● Required action
One figure is wanted here: how many lines in the entries hold the word "first".

──────────────────────────────

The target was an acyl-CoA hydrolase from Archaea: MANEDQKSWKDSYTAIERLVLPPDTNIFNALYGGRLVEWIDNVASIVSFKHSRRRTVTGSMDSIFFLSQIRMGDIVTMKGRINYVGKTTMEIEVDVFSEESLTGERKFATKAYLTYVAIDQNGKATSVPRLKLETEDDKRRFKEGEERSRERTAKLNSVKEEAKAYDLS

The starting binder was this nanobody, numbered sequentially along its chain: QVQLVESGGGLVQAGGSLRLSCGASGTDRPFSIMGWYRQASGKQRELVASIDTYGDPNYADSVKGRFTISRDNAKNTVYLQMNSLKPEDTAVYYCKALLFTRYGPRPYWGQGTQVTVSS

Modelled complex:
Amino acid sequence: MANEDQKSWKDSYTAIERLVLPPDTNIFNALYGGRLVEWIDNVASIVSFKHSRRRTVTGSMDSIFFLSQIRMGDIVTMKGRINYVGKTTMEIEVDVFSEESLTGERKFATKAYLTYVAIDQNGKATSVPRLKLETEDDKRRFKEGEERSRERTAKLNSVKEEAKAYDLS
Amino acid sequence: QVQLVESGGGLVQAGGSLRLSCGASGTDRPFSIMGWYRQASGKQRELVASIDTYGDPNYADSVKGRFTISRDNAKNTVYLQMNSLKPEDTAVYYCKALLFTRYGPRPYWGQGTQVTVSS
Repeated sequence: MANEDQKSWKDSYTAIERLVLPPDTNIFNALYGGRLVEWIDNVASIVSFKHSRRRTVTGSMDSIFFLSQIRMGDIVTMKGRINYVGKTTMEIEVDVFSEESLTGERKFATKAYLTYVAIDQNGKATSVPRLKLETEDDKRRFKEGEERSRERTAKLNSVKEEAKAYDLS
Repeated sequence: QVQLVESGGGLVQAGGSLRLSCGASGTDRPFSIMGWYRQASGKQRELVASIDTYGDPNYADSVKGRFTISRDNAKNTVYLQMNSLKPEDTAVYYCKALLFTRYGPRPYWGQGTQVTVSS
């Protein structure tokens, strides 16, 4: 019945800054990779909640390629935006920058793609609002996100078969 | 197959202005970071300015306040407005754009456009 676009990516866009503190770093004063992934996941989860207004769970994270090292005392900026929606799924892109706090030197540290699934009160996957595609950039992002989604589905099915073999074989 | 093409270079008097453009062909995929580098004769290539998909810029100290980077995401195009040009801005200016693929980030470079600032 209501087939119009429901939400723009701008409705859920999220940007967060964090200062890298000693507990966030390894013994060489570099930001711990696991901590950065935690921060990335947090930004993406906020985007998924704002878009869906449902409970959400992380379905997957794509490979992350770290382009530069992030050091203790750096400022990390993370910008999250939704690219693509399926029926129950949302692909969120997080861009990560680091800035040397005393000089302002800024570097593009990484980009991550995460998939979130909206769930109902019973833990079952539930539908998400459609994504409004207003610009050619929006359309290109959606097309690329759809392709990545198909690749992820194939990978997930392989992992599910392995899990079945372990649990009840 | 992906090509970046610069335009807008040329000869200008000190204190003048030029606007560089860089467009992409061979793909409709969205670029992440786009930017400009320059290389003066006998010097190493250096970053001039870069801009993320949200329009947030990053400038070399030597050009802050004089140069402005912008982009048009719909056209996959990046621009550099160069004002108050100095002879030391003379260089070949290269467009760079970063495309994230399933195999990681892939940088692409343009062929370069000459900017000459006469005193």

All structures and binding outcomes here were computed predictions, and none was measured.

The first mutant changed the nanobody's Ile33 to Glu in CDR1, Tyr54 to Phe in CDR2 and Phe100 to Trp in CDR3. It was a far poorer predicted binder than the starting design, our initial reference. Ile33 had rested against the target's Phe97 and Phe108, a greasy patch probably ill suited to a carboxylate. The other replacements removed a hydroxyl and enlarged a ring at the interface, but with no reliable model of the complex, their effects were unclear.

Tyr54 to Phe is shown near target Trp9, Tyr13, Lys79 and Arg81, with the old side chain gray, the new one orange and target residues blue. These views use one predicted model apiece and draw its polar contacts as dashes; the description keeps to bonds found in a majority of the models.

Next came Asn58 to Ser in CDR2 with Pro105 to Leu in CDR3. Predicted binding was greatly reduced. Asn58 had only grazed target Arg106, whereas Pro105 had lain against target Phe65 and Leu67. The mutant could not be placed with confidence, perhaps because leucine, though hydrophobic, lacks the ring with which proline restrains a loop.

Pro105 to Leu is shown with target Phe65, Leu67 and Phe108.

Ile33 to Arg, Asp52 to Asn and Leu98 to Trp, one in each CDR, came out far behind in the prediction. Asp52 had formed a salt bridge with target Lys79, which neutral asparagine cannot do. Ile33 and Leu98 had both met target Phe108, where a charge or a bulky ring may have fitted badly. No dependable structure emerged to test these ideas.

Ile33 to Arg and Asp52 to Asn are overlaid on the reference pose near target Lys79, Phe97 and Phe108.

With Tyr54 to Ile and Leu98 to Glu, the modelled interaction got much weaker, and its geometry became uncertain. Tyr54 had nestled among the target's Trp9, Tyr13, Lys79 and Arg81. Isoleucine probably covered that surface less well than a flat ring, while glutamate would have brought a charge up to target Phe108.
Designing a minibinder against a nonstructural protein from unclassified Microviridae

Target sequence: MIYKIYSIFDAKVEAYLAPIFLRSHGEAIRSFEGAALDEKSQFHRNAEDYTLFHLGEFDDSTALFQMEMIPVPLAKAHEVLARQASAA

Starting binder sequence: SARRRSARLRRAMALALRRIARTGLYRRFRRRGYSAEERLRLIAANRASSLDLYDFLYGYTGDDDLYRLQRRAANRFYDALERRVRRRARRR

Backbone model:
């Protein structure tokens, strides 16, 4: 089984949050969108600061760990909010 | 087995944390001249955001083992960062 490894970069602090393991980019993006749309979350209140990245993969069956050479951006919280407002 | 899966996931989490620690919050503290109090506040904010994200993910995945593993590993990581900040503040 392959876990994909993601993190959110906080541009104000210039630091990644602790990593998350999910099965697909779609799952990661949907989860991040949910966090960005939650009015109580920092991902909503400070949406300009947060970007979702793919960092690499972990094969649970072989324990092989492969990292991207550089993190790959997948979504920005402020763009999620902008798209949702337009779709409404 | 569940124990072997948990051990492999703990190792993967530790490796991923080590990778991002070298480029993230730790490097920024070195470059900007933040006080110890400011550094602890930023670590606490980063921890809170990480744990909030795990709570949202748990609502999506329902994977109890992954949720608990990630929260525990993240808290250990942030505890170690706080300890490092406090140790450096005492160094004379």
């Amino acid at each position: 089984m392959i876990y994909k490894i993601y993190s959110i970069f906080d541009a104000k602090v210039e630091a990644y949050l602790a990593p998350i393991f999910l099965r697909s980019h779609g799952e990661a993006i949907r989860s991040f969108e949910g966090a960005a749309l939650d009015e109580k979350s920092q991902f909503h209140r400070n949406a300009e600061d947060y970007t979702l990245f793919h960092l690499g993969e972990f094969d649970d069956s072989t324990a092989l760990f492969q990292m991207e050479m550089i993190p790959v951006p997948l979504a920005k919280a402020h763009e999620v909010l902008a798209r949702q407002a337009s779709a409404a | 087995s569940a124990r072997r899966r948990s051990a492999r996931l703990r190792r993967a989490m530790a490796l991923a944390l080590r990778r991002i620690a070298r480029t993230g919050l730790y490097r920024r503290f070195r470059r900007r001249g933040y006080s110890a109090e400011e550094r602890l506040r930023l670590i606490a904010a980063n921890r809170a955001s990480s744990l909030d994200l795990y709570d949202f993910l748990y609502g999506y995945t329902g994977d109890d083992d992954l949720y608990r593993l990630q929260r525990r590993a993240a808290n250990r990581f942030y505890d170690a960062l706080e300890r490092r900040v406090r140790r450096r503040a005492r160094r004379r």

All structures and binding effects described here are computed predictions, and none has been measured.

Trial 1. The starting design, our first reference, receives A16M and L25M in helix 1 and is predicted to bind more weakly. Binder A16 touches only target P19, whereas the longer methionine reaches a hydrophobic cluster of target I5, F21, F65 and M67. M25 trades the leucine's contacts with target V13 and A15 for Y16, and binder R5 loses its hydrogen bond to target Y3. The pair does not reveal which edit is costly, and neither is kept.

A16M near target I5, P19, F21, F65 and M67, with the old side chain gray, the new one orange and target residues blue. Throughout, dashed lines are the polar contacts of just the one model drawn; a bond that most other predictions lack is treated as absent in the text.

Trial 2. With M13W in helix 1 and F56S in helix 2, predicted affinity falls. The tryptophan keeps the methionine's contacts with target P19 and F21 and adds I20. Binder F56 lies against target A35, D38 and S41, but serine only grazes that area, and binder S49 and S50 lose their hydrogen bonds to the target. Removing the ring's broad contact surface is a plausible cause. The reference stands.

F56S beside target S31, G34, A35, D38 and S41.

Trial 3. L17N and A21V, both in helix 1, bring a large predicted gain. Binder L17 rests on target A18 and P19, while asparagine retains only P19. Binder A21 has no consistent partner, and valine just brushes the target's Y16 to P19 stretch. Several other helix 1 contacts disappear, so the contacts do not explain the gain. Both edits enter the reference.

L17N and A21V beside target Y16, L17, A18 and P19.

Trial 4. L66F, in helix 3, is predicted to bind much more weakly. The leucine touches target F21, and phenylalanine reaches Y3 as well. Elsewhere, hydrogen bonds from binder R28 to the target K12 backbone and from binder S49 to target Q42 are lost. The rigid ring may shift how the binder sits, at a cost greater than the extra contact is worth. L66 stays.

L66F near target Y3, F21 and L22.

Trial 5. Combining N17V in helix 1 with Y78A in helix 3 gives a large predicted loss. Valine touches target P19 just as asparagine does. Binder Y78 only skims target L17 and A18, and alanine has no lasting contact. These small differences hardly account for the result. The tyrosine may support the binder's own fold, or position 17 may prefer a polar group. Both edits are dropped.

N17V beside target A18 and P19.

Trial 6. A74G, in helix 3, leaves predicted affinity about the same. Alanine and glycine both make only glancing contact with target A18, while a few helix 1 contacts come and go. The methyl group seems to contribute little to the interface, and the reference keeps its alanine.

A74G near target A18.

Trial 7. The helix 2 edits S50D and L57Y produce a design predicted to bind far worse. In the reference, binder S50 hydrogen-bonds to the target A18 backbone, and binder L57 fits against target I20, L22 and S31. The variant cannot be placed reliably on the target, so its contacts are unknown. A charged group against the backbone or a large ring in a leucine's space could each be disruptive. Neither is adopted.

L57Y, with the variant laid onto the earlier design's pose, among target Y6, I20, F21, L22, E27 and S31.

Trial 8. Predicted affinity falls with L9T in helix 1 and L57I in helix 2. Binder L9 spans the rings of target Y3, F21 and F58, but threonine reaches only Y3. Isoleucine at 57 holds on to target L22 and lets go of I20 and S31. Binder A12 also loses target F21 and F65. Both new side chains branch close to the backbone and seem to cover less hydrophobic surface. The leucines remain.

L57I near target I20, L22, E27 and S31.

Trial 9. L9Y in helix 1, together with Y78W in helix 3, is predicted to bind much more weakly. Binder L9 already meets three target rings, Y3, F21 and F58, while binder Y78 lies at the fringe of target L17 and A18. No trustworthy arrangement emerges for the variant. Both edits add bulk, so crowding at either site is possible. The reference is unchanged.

──────────────────────────────

● Output for this task
2